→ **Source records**
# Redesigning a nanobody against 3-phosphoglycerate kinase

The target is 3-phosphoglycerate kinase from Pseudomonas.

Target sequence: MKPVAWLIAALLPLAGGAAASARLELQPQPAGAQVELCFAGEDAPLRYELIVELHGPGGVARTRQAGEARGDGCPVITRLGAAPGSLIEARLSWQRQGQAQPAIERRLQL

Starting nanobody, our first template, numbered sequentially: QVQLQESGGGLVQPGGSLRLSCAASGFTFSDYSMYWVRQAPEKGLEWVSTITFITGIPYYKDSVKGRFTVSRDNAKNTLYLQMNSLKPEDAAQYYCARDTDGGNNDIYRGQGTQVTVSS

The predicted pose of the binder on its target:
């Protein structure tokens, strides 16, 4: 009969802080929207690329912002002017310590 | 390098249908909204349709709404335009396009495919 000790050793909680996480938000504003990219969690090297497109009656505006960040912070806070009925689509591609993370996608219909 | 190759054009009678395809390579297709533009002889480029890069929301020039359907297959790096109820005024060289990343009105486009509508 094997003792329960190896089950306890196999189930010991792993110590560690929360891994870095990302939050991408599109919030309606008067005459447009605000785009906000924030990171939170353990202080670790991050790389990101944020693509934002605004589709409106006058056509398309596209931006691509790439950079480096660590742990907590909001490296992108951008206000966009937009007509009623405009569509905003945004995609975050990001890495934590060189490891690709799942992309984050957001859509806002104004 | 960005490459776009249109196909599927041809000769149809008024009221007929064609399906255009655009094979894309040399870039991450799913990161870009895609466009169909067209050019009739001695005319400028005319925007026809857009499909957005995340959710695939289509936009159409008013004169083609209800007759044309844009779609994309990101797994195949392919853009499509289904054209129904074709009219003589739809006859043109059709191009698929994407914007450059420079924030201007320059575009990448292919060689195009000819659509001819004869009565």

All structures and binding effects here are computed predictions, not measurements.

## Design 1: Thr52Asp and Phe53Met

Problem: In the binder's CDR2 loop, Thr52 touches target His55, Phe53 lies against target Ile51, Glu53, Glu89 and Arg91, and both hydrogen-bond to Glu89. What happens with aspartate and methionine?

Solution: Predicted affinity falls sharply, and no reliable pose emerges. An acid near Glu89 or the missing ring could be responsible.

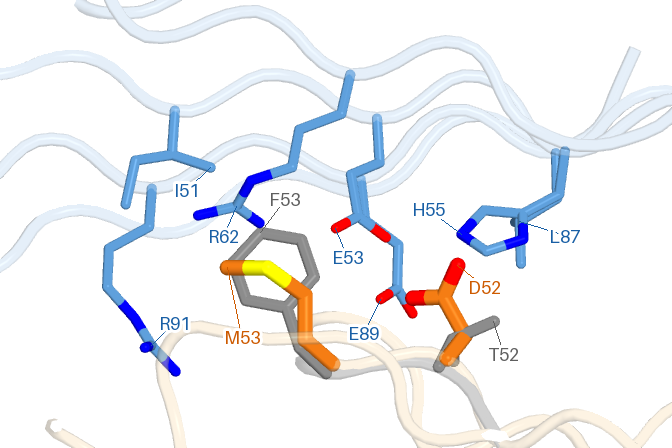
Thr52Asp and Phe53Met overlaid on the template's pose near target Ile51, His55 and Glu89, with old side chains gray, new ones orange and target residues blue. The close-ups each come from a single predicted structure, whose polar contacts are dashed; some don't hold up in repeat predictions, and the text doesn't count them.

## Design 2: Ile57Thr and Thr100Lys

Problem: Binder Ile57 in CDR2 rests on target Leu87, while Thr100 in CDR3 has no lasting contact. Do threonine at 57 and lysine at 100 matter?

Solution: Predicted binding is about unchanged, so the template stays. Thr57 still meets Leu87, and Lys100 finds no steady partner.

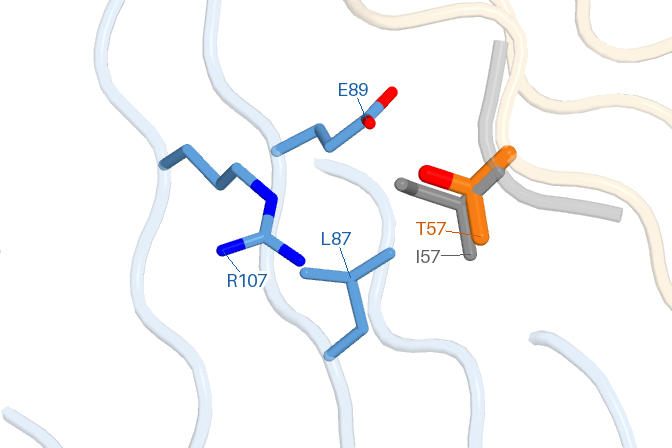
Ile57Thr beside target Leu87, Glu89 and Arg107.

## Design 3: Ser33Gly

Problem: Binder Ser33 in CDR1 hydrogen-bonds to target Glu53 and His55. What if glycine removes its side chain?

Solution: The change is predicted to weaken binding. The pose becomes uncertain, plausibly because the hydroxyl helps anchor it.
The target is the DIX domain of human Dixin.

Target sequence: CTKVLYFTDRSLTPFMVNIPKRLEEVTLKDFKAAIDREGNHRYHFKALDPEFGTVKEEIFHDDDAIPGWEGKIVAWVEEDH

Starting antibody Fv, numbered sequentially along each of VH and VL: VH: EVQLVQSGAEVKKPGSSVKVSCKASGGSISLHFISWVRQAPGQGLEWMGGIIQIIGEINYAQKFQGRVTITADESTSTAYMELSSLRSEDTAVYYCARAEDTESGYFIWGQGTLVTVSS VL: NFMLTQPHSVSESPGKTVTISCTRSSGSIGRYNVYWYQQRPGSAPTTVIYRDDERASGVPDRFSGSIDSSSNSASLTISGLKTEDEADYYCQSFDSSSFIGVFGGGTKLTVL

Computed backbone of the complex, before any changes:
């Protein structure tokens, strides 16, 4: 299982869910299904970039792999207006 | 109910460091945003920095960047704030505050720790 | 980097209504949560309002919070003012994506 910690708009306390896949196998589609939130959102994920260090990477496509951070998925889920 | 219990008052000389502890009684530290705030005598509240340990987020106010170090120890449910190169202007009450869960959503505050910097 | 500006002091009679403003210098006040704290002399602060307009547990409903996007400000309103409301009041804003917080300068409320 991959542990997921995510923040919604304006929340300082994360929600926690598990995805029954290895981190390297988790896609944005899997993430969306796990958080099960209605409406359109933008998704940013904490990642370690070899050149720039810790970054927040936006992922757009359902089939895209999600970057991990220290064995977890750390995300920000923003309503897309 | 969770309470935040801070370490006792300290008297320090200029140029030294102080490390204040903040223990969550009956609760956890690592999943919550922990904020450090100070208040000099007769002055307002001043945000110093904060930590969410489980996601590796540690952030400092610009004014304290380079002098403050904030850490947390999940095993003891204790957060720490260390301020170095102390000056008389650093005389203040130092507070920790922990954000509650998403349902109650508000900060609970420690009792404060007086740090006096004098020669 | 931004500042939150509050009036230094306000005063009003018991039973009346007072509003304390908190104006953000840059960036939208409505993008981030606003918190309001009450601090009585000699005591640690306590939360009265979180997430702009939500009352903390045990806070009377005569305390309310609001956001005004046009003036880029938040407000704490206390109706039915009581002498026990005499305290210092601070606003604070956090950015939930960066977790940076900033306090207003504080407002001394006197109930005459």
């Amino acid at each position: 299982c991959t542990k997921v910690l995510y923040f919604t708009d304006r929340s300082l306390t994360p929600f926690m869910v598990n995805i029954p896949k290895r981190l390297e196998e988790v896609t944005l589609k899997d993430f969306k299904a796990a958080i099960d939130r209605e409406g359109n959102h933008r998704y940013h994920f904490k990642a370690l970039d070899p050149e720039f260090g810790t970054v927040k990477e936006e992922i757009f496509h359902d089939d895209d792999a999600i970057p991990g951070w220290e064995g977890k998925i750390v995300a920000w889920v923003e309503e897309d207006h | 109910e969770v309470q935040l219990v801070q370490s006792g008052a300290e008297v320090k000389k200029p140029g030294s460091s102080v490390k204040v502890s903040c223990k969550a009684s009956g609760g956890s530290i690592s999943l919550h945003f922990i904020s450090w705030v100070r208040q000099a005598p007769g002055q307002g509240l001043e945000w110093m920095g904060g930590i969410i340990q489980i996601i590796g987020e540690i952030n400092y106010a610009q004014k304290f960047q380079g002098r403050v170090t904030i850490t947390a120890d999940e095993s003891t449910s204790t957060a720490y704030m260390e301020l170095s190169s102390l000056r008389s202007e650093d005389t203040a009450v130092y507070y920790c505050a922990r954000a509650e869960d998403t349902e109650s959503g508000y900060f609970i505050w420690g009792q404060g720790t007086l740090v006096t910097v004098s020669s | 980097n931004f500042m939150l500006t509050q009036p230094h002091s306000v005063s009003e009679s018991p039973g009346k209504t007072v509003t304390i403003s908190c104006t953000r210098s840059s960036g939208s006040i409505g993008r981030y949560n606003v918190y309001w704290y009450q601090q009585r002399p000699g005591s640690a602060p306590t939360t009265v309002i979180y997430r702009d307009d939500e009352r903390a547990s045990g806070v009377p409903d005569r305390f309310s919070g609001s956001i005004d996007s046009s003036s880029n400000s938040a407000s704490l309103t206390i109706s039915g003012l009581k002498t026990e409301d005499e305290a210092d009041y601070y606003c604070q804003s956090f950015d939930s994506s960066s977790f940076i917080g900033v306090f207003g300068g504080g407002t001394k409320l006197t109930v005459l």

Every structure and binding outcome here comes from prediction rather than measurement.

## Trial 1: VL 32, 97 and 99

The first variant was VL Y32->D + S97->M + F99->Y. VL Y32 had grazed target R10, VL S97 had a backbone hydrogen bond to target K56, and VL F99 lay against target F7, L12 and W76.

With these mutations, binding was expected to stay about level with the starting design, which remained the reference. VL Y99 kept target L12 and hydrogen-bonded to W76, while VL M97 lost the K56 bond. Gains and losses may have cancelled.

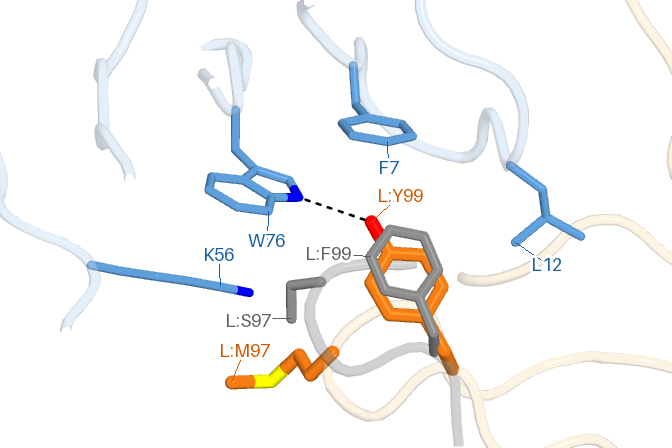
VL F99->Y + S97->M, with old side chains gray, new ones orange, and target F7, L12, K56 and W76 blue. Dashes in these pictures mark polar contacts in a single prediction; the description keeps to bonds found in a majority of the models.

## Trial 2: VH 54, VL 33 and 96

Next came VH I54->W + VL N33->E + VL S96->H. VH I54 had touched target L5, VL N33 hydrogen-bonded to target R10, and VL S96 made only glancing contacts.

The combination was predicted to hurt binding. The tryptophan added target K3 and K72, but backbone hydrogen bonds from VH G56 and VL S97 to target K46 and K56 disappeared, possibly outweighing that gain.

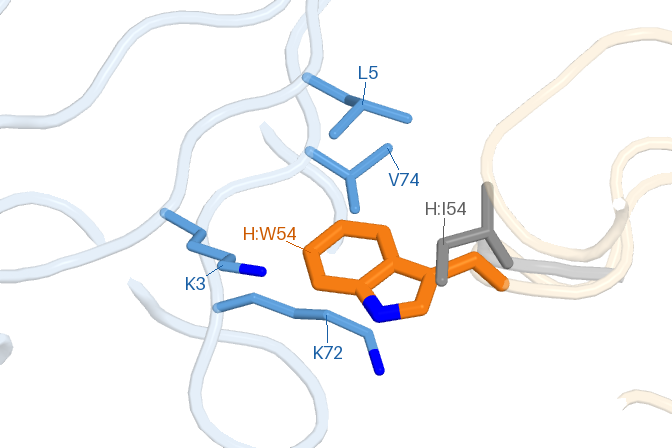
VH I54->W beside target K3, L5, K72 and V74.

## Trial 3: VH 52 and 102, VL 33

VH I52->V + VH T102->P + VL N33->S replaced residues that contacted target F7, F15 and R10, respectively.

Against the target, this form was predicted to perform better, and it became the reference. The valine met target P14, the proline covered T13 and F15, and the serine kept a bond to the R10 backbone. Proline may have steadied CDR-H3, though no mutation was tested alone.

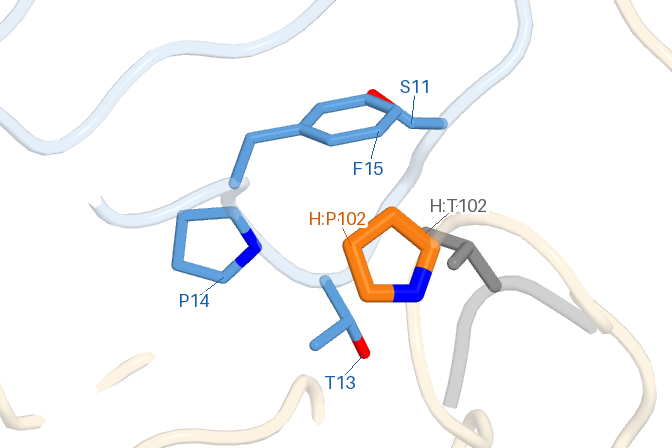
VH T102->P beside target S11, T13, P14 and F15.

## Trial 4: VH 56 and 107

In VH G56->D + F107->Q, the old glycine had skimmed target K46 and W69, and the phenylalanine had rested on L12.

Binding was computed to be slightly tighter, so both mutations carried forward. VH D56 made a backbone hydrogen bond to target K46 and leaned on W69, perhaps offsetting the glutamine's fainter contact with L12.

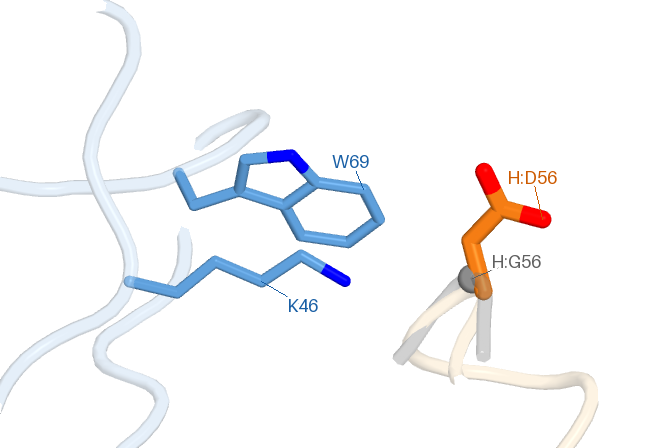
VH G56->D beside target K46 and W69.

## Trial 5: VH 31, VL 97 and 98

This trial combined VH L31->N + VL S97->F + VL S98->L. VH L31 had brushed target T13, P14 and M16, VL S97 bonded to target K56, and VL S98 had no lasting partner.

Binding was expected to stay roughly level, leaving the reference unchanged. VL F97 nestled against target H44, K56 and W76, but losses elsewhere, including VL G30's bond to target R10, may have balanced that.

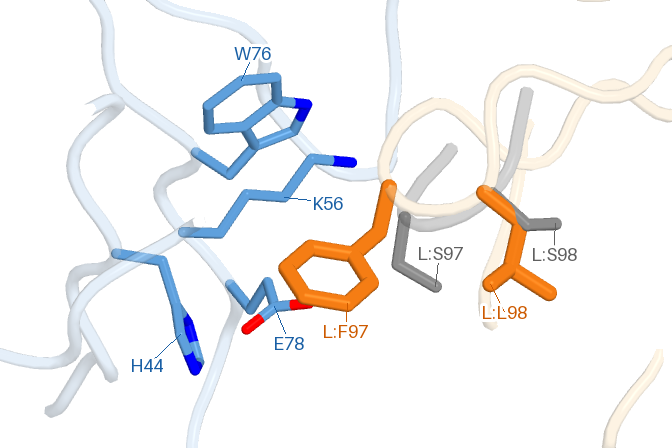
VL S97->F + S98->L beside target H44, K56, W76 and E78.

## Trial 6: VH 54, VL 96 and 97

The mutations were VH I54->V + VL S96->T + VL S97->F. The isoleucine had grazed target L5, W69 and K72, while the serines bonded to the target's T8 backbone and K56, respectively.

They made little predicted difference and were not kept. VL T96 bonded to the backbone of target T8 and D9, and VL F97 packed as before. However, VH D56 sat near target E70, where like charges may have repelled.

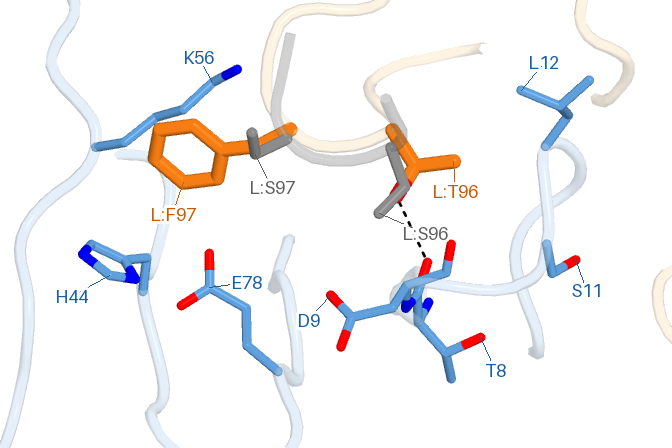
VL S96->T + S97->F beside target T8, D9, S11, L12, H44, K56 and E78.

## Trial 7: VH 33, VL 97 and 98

→ **WORK INSTRUCTION**
Within the entries above, report how many lines include "about", and keep the answer to the number.

→ **TASK RESPONSE**
2